Il 12 dicembre 1988 si teneva la prima del film cult “Rain Man – L’uomo della pioggia”, diretto da Barry Levinson con due grandissimi protagonisti: Dustin Hoffman e Tom Cruise. Il regista racconta la storia di Charlie Babbitt (Cruise), un commerciante di auto indebitato fino al collo che, alla morte del padre, scopre che l’unico erede dell’ingente patrimonio familiare è suo fratello Raymond (Hoffman), affetto da autismo e ospite di una clinica psichiatrica. Annebbiato dalla rabbia, Charlie decide di rapire Raymond per diventarne il tutore e quindi mettere le mani sui soldi. L’uomo lo porta con sé a Los Angeles e a Las Vegas e nel loro viaggio iniziano a conoscersi, affezionandosi reciprocamente e vivendo mille avventure che saranno utili ad entrambi.

Il tema dell'autismo

La pellicola è stata un enorme successo e ha portato ancora più gloria al regista Levinson, già noto al pubblico per il bellissimo “Good Morning, Vietnam”(1988), anche se inizialmente era stato ingaggiato Steven Spielberg, già impegnato con la preparazione di “Indiana Jones e l’ultima crociata”. Levinson è bravissimo nel portare sul grande schermo un tema molto difficile, e poco diffuso al cinema (almeno all’epoca), cioè quello dell’autismo. Il regista lo tratta col suo tocco leggero ma sapiente, da persona che si è informata, con un mix di commozione, comprensione ma anche ricco di scene divertenti e spensierate, smorzando la tensione nei momenti adatti, sapendo di poter contare su di un colosso come Dustin Hoffman come colonna portante di tutto il progetto e su una sceneggiatura grandiosa scritta da Ronald Bass e Barry Morrow. Il tutto, incorniciato dalle musiche del fenomenale Hans Zimmer.

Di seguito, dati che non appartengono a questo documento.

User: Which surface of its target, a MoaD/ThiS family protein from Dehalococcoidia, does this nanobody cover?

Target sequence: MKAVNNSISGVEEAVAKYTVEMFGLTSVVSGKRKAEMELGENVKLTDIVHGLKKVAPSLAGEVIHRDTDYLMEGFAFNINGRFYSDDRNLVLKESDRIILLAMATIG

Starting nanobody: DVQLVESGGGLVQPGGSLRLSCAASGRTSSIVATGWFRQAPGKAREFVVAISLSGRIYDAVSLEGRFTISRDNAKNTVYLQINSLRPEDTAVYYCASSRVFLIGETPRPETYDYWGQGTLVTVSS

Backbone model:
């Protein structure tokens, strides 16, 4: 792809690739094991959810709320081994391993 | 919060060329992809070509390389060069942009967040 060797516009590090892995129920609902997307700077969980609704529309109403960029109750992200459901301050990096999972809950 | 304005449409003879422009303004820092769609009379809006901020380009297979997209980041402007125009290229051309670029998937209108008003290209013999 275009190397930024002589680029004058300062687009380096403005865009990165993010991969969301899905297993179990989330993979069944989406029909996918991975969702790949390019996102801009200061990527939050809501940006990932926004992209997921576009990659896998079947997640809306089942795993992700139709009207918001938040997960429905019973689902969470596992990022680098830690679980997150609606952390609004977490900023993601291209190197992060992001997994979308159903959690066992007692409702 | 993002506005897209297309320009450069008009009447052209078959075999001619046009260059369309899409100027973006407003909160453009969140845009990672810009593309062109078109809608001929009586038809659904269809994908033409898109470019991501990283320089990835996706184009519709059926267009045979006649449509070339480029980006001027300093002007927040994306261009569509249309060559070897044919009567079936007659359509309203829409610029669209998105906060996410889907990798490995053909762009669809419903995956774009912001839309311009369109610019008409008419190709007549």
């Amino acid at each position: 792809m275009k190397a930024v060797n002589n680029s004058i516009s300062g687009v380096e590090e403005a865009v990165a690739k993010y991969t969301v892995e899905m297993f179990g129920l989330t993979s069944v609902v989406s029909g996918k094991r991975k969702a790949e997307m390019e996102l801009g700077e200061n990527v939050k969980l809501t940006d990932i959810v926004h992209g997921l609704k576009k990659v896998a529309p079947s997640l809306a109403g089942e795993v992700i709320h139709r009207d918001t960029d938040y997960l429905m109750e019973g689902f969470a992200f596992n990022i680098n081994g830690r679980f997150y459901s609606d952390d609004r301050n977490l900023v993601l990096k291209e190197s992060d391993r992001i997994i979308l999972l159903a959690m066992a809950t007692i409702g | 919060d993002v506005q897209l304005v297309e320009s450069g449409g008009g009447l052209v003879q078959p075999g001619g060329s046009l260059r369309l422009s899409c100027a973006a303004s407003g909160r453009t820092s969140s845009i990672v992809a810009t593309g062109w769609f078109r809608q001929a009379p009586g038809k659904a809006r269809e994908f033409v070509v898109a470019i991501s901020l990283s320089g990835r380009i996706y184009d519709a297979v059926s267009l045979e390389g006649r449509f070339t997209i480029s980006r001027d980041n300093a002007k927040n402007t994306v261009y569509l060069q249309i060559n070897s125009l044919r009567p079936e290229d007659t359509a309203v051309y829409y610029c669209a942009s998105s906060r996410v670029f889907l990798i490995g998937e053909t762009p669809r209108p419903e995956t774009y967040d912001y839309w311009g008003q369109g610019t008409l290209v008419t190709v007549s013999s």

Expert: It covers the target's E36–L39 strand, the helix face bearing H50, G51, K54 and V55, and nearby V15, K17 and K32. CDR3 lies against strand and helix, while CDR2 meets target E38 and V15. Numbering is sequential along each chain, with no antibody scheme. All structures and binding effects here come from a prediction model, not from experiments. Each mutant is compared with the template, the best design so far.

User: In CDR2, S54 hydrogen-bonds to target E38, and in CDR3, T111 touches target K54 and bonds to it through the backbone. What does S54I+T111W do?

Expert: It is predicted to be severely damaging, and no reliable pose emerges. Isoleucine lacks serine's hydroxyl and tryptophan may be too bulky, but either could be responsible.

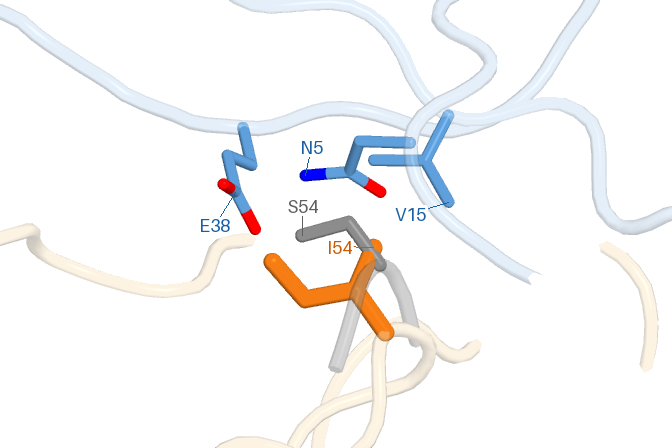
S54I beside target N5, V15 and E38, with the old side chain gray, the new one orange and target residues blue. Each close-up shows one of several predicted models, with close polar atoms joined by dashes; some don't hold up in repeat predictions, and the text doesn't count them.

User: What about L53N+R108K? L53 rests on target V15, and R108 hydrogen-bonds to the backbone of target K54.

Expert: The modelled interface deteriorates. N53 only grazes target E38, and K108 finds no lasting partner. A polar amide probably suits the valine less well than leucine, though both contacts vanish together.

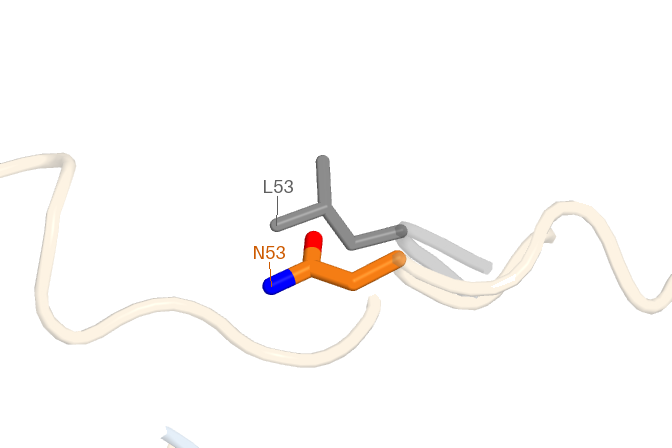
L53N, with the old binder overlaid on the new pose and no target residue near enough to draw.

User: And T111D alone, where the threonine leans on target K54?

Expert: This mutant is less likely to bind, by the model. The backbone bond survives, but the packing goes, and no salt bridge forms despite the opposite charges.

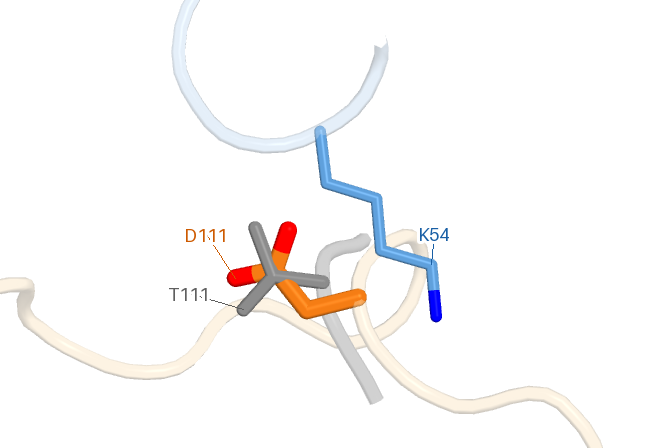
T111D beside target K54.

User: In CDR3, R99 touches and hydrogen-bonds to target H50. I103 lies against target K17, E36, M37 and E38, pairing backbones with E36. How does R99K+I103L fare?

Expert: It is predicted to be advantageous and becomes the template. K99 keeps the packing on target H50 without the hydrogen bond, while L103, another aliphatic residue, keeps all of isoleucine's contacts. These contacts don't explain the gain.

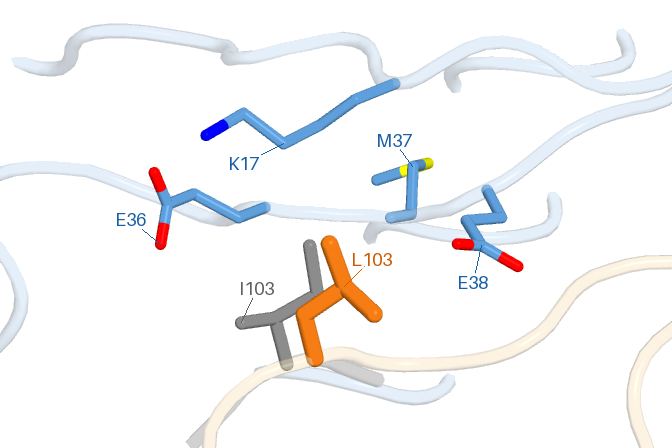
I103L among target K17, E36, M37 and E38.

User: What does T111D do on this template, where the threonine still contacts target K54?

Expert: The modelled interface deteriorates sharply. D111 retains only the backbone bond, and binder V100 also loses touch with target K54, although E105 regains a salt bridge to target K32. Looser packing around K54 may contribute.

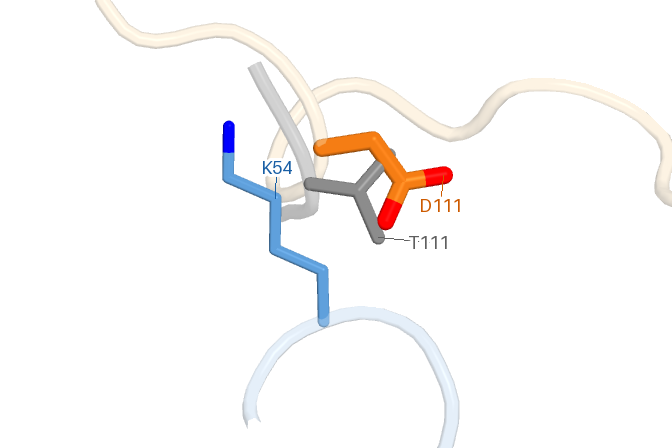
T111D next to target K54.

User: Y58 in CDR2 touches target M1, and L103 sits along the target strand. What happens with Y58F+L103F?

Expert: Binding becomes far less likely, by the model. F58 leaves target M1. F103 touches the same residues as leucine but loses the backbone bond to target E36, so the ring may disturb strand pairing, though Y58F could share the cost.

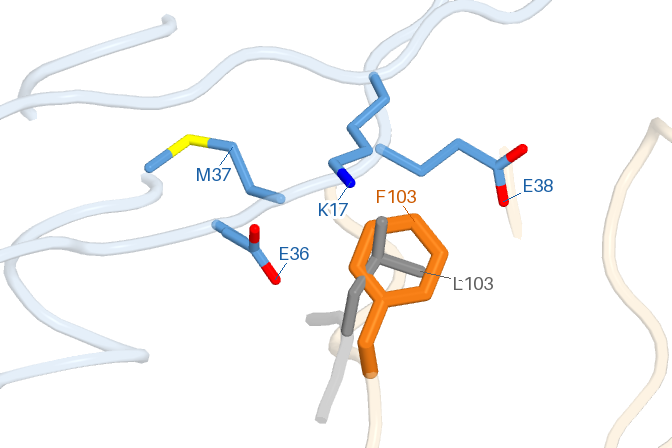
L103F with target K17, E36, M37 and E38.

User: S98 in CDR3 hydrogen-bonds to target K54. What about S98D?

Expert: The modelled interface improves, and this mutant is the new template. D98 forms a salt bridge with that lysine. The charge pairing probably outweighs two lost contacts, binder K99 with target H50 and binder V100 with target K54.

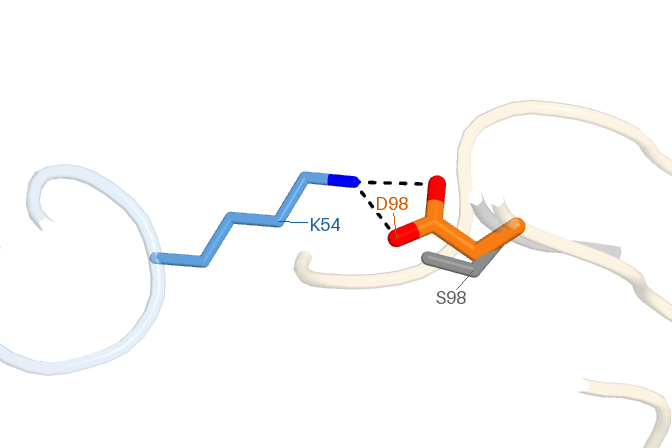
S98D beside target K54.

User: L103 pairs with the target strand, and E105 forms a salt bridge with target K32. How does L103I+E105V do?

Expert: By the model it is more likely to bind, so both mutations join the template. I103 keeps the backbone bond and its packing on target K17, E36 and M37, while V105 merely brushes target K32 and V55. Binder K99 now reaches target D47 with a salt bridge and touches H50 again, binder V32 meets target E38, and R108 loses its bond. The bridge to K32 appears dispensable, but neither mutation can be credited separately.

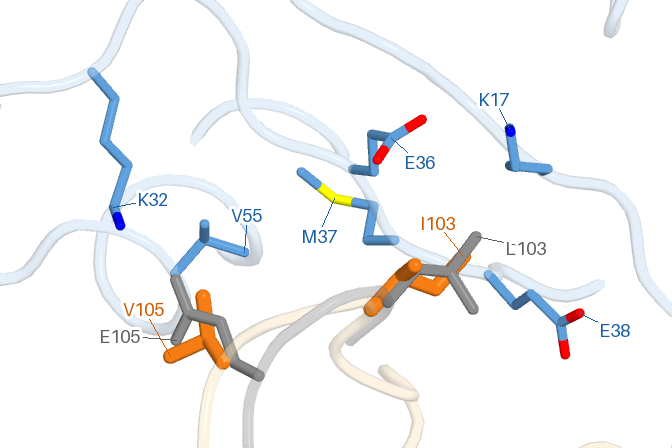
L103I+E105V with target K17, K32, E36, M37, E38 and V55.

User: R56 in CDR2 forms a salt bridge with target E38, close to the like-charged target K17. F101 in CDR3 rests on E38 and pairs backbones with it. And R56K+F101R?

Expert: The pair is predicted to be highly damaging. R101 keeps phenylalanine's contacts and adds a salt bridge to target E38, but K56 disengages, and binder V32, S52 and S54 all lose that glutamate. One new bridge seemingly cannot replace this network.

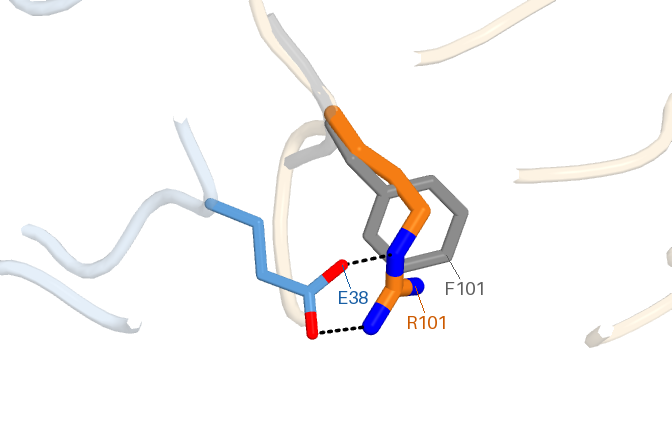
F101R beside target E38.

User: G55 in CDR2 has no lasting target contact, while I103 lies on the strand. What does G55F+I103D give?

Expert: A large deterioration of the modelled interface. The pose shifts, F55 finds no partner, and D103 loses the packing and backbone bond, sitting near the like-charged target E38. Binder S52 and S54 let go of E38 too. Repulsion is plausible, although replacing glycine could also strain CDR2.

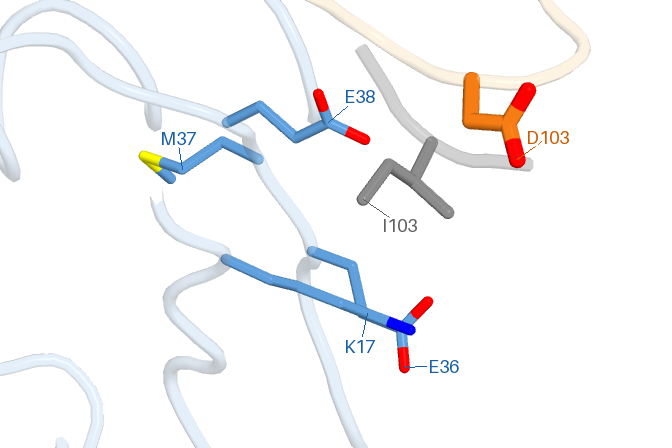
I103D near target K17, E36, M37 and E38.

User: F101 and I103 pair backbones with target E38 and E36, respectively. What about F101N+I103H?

Il viaggio come conoscenza e l'alchimia tra i due protagonisti

Naturalmente, il “viaggio” on the road dei due fratelli diventa anche, e soprattutto, un percorso di conoscenza che rende più “leggera” la tematica principale del film, distogliendo anche dall’iniziale sete di soldi di Charlie/Tom Cruise, che sorprende e riesce a liberarsi dall’etichetta di belloccio di “Top Gun” e “Cocktail” grazie ad un personaggio più complesso e intenso. A completare il quadro dei protagonisti principali c’è anche la nostra Valeria Golino, nei panni di Susanna, fidanzata di Charlie, e una sorta di àncora per lui, che prende subito le distanze dal rapimento di Raymond, per il quale nutre molto affetto. Quello che impressiona è l’alchimia tra Hoffman, incredibile nei panni di in un personaggio così difficile, speciale mentalmente, amante delle cose semplici ma affetto da una disabilità che gli rende difficile adattarsi al mondo esterno e Cruise, un avido che si apre alla comprensione e all’amore per suo fratello. Emozione allo stato puro. Per tutti questi motivi, “Rain Man – L’uomo della pioggia” è una di quelle pellicole che non ci stancheremo mai di rivedere neanche tra altri 30 anni.

Gli incassi e i 4 Oscar

Il film ebbe un grandioso successo anche al botteghino, dove riuscì ad incassare 350 milioni di dollari a fronte di un budget di soli 25 e, fortunatamente, anche l’Academy si accorse del valore della pellicola e, infatti, “Rain Man – L’uomo della pioggia” portò a casa 4 statuette: Miglior film, Miglior regia, Miglior attore protagonista (a Dustin Hoffman) e Migliore sceneggiatura originale.